§ **What you are asked to do**: With the pictures omitted, print exactly the lines below, from the one containing "With threonine in" through the one containing "Histidine in place of Asn55, with", and nothing else.
START Given entries
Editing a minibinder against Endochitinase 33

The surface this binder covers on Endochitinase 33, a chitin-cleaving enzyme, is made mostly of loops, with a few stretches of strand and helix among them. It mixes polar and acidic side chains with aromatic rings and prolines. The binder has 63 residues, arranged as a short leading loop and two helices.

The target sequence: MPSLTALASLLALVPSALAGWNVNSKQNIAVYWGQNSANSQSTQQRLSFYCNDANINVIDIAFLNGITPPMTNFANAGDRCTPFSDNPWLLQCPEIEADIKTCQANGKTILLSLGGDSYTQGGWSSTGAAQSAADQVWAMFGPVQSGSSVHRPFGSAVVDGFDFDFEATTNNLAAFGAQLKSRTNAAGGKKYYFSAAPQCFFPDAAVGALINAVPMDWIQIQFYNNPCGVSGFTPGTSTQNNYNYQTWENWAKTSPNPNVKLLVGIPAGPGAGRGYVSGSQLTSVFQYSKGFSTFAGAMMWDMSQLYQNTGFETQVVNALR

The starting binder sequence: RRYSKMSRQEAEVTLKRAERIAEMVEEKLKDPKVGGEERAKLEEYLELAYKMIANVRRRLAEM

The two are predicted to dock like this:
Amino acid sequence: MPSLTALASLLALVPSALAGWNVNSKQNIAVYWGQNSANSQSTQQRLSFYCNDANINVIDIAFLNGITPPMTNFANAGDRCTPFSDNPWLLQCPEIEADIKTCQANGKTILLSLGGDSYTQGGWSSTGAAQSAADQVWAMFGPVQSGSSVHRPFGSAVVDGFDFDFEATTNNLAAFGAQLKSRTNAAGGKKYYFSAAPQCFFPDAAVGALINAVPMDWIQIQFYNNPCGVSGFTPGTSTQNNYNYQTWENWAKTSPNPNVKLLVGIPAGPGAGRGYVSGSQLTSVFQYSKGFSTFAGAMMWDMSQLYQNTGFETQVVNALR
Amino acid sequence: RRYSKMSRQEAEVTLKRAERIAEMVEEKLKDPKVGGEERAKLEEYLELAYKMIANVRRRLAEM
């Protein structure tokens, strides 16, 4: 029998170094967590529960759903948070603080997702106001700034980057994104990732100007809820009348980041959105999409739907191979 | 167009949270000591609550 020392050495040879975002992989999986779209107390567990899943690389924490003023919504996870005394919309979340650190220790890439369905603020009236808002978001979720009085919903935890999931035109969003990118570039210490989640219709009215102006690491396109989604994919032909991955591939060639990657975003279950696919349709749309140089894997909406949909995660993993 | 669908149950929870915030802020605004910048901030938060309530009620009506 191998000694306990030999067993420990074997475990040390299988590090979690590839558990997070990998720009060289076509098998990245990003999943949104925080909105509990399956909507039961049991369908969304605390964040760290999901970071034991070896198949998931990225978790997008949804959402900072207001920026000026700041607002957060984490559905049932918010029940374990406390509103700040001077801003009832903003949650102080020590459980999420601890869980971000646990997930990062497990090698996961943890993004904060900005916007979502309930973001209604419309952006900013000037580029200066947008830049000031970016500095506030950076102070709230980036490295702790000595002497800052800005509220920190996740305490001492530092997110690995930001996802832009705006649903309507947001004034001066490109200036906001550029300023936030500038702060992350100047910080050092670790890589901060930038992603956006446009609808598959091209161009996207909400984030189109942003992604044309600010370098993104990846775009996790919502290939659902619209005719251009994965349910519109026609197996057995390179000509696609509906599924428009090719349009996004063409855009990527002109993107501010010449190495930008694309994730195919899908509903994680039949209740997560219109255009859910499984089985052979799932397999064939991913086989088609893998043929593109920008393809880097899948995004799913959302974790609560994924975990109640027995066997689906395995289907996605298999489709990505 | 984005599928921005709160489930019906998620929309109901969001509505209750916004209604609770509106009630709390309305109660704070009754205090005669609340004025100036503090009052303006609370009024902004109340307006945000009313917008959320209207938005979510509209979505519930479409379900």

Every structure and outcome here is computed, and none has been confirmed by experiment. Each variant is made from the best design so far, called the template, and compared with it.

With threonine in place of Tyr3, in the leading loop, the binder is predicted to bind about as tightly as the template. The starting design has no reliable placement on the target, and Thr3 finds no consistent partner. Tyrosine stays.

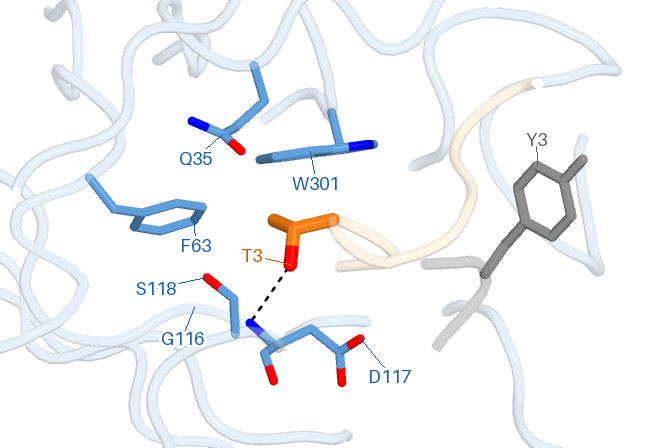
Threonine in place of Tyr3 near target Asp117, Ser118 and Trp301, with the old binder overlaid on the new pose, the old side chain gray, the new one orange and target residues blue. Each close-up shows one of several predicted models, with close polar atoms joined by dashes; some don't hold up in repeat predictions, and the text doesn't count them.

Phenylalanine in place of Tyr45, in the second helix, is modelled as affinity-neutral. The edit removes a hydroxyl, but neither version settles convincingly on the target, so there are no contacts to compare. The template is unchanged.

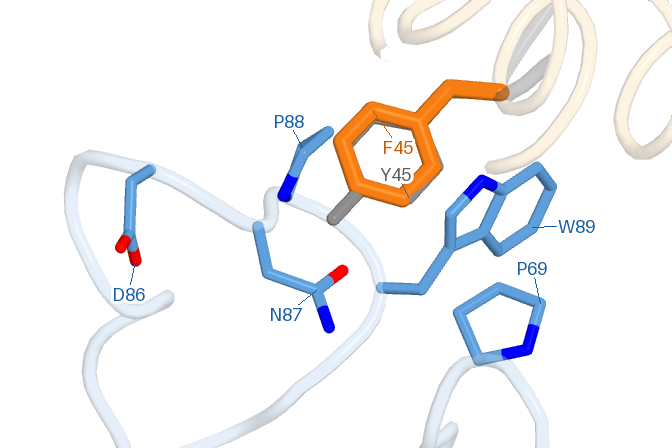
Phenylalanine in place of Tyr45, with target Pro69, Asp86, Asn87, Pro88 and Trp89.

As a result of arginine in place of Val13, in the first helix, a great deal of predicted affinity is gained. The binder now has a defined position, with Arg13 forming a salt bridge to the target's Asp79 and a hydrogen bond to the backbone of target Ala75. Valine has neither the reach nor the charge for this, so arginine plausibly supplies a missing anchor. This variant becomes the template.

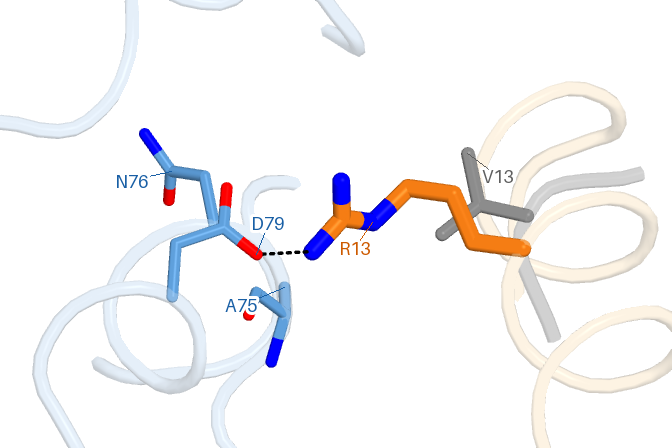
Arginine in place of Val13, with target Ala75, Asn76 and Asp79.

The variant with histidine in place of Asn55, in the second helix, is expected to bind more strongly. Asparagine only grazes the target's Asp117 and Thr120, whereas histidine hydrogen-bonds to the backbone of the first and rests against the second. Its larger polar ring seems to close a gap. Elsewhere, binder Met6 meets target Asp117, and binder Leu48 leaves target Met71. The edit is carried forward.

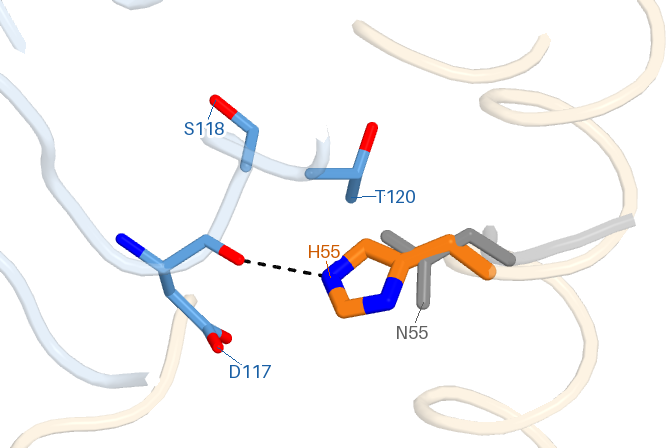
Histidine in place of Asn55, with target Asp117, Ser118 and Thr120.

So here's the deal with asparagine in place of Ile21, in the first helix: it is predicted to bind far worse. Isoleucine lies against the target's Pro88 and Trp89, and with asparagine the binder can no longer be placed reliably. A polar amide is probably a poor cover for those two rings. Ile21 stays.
END Given entries
§ **Task response**:
With threonine in place of Tyr3, in the leading loop, the binder is predicted to bind about as tightly as the template. The starting design has no reliable placement on the target, and Thr3 finds no consistent partner. Tyrosine stays.

Threonine in place of Tyr3 near target Asp117, Ser118 and Trp301, with the old binder overlaid on the new pose, the old side chain gray, the new one orange and target residues blue. Each close-up shows one of several predicted models, with close polar atoms joined by dashes; some don't hold up in repeat predictions, and the text doesn't count them.

Phenylalanine in place of Tyr45, in the second helix, is modelled as affinity-neutral. The edit removes a hydroxyl, but neither version settles convincingly on the target, so there are no contacts to compare. The template is unchanged.

Phenylalanine in place of Tyr45, with target Pro69, Asp86, Asn87, Pro88 and Trp89.

As a result of arginine in place of Val13, in the first helix, a great deal of predicted affinity is gained. The binder now has a defined position, with Arg13 forming a salt bridge to the target's Asp79 and a hydrogen bond to the backbone of target Ala75. Valine has neither the reach nor the charge for this, so arginine plausibly supplies a missing anchor. This variant becomes the template.

Arginine in place of Val13, with target Ala75, Asn76 and Asp79.

The variant with histidine in place of Asn55, in the second helix, is expected to bind more strongly. Asparagine only grazes the target's Asp117 and Thr120, whereas histidine hydrogen-bonds to the backbone of the first and rests against the second. Its larger polar ring seems to close a gap. Elsewhere, binder Met6 meets target Asp117, and binder Leu48 leaves target Met71. The edit is carried forward.

Histidine in place of Asn55, with target Asp117, Ser118 and Thr120.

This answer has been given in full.